**Exercise instructions:**
Up to and including the line containing "Our target was", please reproduce the lines of the listing below, starting from the top.

**Data for this exercise:**
______

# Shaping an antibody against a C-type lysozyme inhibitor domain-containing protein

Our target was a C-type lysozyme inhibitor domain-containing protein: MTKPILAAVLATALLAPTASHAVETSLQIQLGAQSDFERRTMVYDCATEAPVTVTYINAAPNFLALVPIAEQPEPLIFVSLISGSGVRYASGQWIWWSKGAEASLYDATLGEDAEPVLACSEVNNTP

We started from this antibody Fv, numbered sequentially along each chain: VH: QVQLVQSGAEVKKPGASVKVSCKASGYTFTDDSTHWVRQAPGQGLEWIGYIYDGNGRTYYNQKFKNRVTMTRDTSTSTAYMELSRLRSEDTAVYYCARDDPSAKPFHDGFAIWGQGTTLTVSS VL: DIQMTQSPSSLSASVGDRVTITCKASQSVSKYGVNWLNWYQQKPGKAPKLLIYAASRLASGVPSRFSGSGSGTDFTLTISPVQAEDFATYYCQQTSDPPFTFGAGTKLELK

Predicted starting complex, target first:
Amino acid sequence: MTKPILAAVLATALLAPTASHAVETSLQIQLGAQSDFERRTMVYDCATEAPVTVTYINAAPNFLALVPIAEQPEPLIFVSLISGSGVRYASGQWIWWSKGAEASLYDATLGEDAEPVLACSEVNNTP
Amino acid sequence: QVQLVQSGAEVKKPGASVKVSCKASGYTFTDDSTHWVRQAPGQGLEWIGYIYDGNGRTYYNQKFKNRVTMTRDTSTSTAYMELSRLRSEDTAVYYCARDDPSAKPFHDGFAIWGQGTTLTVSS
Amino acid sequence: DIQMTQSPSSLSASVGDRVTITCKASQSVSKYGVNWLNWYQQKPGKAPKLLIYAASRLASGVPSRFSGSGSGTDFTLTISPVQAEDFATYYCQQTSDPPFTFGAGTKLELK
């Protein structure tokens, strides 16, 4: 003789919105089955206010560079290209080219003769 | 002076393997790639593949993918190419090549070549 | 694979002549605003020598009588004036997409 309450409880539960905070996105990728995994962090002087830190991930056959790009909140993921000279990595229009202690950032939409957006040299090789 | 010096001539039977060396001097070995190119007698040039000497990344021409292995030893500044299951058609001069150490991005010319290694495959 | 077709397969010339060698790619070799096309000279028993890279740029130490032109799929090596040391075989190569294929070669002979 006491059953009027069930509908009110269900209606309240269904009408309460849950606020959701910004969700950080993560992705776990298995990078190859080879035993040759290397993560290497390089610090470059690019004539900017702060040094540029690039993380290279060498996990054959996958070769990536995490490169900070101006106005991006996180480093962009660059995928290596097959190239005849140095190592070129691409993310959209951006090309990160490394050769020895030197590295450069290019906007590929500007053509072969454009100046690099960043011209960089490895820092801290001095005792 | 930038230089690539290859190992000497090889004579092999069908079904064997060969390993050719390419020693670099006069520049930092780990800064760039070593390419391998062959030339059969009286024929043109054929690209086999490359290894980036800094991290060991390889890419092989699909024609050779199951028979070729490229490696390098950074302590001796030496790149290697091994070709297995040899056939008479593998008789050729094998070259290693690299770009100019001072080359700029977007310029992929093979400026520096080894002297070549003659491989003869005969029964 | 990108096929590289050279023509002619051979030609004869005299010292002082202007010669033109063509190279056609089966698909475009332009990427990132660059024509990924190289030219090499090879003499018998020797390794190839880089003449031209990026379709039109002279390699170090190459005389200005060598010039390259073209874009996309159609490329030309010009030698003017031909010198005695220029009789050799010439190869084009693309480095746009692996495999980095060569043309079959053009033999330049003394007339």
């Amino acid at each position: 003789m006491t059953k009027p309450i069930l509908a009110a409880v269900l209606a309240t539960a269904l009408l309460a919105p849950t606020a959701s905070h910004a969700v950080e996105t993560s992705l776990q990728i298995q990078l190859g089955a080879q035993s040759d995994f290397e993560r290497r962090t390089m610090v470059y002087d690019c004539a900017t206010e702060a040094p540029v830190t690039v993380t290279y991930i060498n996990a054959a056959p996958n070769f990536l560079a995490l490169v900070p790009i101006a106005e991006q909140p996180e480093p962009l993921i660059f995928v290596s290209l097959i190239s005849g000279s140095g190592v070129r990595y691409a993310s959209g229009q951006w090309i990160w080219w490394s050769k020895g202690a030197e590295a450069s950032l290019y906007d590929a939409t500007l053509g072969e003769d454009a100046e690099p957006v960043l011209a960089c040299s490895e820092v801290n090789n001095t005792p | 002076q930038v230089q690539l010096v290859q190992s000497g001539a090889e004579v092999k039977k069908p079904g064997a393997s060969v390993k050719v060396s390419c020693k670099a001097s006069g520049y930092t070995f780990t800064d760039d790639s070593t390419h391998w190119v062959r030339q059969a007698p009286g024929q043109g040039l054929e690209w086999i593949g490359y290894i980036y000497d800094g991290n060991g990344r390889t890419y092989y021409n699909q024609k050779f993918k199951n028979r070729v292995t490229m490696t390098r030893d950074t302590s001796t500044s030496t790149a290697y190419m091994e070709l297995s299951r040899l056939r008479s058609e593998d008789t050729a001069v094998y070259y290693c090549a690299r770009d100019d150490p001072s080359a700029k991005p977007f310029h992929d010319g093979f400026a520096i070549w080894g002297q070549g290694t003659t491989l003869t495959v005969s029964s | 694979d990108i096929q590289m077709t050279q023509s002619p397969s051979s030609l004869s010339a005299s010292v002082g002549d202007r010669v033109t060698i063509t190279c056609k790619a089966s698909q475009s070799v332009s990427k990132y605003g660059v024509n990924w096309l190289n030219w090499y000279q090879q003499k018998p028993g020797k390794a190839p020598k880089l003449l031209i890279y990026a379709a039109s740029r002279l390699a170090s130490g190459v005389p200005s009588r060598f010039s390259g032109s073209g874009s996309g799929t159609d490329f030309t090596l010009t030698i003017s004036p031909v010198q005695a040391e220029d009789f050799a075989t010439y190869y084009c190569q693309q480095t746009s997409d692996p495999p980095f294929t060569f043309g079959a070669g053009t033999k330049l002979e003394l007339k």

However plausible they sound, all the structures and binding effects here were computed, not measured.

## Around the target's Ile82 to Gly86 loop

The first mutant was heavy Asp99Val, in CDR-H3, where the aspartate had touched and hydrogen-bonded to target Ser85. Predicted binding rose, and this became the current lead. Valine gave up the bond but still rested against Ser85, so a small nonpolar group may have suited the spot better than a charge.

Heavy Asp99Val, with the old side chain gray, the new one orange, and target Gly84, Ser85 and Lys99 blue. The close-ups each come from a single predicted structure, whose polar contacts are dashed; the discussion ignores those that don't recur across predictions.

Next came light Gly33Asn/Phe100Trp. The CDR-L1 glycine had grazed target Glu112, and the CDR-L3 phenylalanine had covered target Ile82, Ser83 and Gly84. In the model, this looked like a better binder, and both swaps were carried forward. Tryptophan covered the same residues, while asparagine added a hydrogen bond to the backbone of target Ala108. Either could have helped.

______

**Result for this exercise:**
# Shaping an antibody against a C-type lysozyme inhibitor domain-containing protein

Our target was a C-type lysozyme inhibitor domain-containing protein: MTKPILAAVLATALLAPTASHAVETSLQIQLGAQSDFERRTMVYDCATEAPVTVTYINAAPNFLALVPIAEQPEPLIFVSLISGSGVRYASGQWIWWSKGAEASLYDATLGEDAEPVLACSEVNNTP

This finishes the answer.